Satria dan beberapa pihak lainnya berpendapat bahwa hal ini akan membuka peluang bagi politisi untuk menggunakan fasilitas pendidikan dalam kampanye mereka. Selain itu, perbedaan perlakuan antara tempat ibadah yang tetap dilarang untuk kampanye dan tempat pendidikan yang diizinkan, seperti yang diatur dalam putusan, dianggap sebagai inkonsistensi dalam pengaturan.
Sementara itu, Kementerian Pendidikan dan Kebudayaan (Kemendikbud) sedang mempelajari putusan MK ini dan berencana memberikan masukan mengenai pembatasan kampanye di fasilitas pendidikan. Mereka berharap dapat menetapkan pedoman dan aturan yang akan mengatur penggunaan fasilitas pendidikan selama kampanye politik sehingga prosesnya tetap netral dan tidak mengganggu pendidikan.
Namun, peneliti dan pengamat pemilu juga mengkhawatirkan implikasi dari putusan ini terhadap netralitas institusi pendidikan. Mereka berharap bahwa Komisi Pemilihan Umum (KPU) dan Badan Pengawas Pemilu (Bawaslu) akan mengatur dengan cermat penggunaan fasilitas pendidikan dan tempat ibadah selama kampanye politik untuk memastikan perlakuan yang adil dan netral bagi semua peserta pemilu.

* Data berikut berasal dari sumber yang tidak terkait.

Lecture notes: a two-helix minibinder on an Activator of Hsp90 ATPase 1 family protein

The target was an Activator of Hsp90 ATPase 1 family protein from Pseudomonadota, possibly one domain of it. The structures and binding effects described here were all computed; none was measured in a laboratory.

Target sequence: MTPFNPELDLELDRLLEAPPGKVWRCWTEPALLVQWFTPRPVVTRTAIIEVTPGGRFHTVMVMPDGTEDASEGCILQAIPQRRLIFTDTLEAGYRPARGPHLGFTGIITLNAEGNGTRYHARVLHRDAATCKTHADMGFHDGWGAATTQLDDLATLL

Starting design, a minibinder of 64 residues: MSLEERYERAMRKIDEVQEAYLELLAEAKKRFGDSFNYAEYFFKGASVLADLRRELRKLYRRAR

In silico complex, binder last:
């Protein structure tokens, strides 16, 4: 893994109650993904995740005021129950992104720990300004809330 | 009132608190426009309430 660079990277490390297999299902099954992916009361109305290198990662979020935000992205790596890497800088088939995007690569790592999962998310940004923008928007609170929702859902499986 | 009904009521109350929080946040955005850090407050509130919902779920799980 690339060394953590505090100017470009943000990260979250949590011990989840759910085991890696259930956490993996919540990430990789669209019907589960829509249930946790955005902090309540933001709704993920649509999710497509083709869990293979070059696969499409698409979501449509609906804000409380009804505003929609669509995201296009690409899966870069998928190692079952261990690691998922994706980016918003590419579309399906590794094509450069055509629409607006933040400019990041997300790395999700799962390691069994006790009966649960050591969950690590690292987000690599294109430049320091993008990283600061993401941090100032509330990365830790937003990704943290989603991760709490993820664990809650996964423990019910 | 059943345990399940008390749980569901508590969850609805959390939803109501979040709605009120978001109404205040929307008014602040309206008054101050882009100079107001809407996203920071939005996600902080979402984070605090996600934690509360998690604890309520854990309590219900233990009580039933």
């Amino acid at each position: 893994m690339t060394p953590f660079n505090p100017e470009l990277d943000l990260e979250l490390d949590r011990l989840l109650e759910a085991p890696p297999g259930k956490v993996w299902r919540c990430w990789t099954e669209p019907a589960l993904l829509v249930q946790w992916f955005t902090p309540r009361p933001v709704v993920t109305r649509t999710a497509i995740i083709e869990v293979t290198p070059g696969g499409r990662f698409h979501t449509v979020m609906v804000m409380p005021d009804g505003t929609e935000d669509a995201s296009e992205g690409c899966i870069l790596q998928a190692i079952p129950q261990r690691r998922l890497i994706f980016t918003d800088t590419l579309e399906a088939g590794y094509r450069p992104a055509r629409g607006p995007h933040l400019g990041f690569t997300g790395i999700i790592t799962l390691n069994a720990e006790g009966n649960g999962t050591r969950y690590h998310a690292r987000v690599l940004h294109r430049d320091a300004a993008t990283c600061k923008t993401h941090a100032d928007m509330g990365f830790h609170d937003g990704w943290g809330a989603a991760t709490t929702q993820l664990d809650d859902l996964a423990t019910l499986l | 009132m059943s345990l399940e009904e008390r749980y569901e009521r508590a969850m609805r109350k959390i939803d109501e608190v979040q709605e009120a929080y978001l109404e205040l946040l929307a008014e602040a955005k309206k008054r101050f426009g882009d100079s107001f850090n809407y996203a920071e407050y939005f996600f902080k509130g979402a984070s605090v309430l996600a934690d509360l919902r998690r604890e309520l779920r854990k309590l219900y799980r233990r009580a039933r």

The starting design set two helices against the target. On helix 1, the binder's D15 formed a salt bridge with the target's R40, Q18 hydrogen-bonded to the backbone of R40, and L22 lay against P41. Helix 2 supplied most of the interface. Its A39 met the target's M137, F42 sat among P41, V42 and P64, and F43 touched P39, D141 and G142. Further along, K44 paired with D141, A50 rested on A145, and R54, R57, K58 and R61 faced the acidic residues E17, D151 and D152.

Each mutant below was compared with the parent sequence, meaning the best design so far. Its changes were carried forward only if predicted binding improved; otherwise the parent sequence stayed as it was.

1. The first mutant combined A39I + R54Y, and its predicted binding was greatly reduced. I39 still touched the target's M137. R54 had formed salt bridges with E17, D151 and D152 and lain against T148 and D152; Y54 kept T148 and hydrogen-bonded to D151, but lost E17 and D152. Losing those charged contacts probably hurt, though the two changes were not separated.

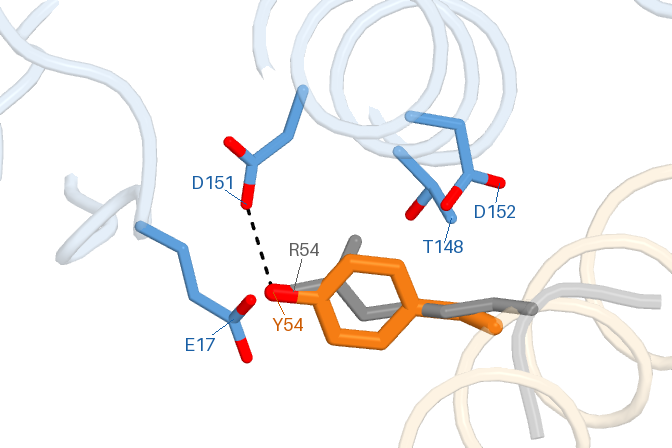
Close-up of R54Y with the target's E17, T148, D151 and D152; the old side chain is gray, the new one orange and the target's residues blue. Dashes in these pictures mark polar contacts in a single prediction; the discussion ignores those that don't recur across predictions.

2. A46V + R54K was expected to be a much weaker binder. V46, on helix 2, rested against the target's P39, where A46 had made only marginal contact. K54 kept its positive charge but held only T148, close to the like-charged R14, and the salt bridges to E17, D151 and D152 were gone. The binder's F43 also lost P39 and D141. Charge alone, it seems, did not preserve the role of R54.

Para ahli hukum juga mendesak untuk memperkuat pengawasan dan menghindari potensi politisasi institusi pendidikan. Mereka berpendapat bahwa tempat pendidikan harus tetap menjadi ruang netral yang tidak terlibat dalam persaingan politik elektoral.
Kesimpulannya, putusan MK ini telah memunculkan perdebatan tentang batasan penggunaan fasilitas pendidikan selama kampanye politik dan tantangan untuk menjaga netralitas institusi pendidikan dalam proses demokrasi.